- _Your instructions_
Take the line with "## 1. R26H, R27K, Q52T" and every line after it in the entries below, and set them down exactly, without any pictures.

- _Extracted data entries_
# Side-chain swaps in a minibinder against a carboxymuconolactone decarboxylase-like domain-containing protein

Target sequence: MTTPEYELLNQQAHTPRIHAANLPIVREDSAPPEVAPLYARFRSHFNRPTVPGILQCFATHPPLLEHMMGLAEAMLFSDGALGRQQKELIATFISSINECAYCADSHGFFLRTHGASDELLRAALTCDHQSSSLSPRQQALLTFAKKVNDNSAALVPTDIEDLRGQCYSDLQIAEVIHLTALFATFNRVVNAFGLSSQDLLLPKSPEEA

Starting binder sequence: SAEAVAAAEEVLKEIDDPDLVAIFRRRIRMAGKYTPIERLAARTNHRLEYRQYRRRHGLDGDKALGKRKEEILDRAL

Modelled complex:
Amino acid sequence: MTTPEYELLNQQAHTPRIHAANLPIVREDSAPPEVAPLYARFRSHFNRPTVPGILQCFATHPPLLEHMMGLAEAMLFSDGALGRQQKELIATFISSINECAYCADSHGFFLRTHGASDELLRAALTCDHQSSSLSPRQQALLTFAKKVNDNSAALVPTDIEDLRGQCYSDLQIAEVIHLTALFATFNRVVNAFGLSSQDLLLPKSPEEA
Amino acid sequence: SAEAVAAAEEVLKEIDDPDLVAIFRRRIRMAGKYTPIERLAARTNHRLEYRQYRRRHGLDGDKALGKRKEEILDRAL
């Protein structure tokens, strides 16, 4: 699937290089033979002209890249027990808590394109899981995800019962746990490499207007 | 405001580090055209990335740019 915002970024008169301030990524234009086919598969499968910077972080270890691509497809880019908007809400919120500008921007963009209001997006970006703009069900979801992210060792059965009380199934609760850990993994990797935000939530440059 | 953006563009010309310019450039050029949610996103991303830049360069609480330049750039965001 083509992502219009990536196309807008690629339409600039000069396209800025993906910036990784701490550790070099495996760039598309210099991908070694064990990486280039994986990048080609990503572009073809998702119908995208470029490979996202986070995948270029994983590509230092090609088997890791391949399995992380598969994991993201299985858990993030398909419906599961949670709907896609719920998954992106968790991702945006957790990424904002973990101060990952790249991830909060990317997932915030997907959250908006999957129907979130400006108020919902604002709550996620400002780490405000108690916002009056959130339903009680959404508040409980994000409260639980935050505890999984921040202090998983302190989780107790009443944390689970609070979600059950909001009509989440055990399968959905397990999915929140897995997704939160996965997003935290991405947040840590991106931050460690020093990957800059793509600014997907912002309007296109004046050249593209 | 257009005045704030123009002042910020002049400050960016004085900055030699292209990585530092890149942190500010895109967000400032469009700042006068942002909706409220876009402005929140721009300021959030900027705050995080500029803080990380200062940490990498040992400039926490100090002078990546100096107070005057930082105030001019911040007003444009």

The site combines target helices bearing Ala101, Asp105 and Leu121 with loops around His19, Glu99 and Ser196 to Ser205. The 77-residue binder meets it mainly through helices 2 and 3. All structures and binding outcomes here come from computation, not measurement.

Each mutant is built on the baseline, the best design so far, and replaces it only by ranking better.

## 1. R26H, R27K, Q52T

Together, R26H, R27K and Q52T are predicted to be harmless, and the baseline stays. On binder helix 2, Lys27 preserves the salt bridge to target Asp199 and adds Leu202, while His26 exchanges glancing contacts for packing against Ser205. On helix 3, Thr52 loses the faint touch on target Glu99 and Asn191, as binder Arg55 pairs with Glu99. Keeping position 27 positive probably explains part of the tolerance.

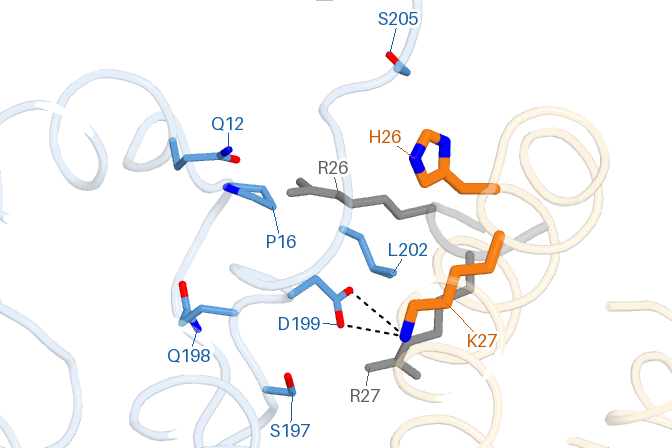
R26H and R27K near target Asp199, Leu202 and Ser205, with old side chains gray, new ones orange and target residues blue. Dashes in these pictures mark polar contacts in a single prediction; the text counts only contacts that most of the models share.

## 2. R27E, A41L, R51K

- _Exercise answer_
## 1. R26H, R27K, Q52T

Together, R26H, R27K and Q52T are predicted to be harmless, and the baseline stays. On binder helix 2, Lys27 preserves the salt bridge to target Asp199 and adds Leu202, while His26 exchanges glancing contacts for packing against Ser205. On helix 3, Thr52 loses the faint touch on target Glu99 and Asn191, as binder Arg55 pairs with Glu99. Keeping position 27 positive probably explains part of the tolerance.

R26H and R27K near target Asp199, Leu202 and Ser205, with old side chains gray, new ones orange and target residues blue. Dashes in these pictures mark polar contacts in a single prediction; the text counts only contacts that most of the models share.

## 2. R27E, A41L, R51K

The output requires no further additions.